Saturday, November 12, 2011

N shaal ivz srngher: ebg13

I know the title is weird. Or is it really? Caesar wanted to send messages to his friends and girlfriends, but didn't want his enemies and Cleopatra to be able to read these messages in case they intercepted them. He came up with a wonderful cipher algorithm, nowadays called rot13.
In this note I just want to briefly talk about an amazing and ever so useful vim feature: yes, vim can encode and decode rot13! Just it can, out of the box! I know you can't believe it, so let me just show you how: The command is (in normal mode) g? followed by a movement. This will encode (or decode) the portion between the cursor and the endpoint defined by the movement.
For example, I have this stupid message to decode:
N shaal ivz srngher: ebg13

and I really want to know what it means.
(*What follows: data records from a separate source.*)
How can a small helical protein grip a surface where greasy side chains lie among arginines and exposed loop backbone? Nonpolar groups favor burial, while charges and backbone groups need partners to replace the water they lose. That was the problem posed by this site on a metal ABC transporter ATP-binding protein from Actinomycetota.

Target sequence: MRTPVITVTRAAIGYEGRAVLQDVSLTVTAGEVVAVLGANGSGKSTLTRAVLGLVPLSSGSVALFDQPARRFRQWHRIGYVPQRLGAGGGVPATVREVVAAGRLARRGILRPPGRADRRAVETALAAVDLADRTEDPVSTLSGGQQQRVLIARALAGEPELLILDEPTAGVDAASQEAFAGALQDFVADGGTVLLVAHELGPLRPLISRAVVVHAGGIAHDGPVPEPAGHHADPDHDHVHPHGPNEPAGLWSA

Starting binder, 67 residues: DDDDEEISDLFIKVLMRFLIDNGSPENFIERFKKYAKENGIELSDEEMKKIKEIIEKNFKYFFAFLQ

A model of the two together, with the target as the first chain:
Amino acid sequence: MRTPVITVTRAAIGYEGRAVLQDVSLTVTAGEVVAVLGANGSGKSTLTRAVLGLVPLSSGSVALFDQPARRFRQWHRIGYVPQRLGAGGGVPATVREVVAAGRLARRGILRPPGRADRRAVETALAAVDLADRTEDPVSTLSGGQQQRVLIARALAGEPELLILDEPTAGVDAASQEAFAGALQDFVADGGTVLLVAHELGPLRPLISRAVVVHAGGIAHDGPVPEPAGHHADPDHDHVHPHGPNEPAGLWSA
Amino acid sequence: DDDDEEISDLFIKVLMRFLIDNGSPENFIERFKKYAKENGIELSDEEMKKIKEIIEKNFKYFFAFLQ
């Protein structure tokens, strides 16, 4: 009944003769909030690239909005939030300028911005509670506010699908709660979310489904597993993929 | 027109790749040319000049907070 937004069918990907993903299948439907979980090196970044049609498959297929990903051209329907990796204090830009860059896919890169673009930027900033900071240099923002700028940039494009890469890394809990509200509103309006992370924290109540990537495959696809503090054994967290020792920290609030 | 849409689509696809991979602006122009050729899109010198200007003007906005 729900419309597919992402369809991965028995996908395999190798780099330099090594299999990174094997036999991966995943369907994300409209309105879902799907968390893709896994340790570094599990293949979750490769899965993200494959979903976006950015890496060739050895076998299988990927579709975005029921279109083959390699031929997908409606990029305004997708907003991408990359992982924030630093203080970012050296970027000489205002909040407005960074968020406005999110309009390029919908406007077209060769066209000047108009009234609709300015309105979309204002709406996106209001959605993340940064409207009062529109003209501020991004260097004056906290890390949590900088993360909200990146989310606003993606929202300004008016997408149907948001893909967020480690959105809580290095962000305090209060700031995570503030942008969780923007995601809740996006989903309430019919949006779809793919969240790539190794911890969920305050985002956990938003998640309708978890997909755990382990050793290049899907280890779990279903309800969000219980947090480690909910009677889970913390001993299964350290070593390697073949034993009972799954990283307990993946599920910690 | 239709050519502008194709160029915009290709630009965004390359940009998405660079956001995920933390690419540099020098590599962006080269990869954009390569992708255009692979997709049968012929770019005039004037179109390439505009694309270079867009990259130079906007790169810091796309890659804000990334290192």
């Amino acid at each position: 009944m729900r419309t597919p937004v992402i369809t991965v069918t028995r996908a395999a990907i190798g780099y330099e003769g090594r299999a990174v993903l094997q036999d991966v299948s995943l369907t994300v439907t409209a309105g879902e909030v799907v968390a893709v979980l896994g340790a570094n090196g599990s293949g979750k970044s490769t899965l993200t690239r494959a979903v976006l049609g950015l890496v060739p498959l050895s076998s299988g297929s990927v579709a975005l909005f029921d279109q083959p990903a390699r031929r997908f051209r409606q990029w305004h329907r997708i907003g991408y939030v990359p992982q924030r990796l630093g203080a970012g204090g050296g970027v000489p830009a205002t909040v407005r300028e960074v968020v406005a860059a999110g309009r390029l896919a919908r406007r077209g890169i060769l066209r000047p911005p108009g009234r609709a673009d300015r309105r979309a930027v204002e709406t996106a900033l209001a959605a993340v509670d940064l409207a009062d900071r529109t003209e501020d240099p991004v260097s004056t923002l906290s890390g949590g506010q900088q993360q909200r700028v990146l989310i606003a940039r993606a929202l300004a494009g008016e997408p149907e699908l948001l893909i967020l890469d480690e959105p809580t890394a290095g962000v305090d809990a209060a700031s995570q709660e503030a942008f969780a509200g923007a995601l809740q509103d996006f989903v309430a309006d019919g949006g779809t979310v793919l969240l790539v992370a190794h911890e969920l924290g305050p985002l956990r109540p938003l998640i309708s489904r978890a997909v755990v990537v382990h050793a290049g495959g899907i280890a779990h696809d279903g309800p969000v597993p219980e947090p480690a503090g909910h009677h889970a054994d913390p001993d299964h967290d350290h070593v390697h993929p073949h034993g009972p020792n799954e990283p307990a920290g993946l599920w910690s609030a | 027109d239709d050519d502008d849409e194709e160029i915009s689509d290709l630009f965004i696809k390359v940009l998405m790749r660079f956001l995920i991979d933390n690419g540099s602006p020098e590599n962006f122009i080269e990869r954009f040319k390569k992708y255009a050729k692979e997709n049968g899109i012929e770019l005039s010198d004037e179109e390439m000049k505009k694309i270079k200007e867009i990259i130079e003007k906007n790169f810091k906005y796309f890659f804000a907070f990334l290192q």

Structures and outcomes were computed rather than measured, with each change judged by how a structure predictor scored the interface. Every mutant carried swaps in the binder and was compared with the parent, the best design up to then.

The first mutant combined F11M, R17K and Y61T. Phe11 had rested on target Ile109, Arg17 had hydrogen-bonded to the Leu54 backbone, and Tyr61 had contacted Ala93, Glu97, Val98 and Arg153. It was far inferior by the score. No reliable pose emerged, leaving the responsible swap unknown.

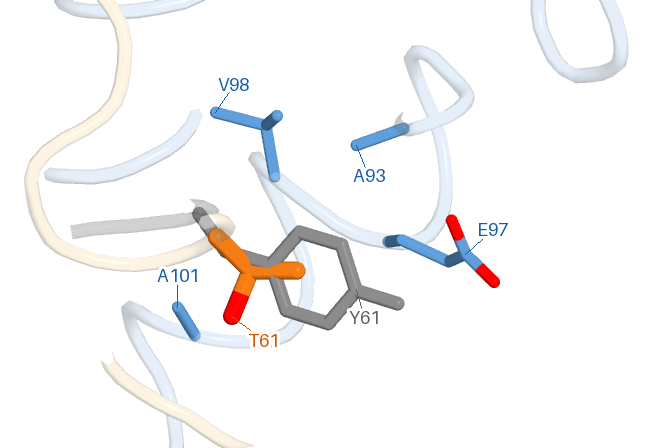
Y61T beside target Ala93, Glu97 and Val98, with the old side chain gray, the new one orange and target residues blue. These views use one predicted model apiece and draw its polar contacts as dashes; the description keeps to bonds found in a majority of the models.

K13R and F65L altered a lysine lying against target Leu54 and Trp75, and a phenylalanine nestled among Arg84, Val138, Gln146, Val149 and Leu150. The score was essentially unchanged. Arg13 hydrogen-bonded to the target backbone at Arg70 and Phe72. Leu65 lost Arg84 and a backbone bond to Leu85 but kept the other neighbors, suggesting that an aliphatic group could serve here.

It's probably very important. So I just copy it on a line in vim and then (in normal mode) type g?ip (you know the movement ip, right? if not, try :h v_ip) and I obtain the decoded message!!! It's amazing, and it was really important, indeed!

Purref!

3 comments:

  1. Amazing! Thanks so much for this tip!

    ReplyDelete
  2. g?? would be quicker (it's what I did before reading the article: "+Pg??)

    ReplyDelete
    Replies
    1. Thanks for your comment. You're right it's quicker. I just wanted to mention the lesser known motion `i` something (inner).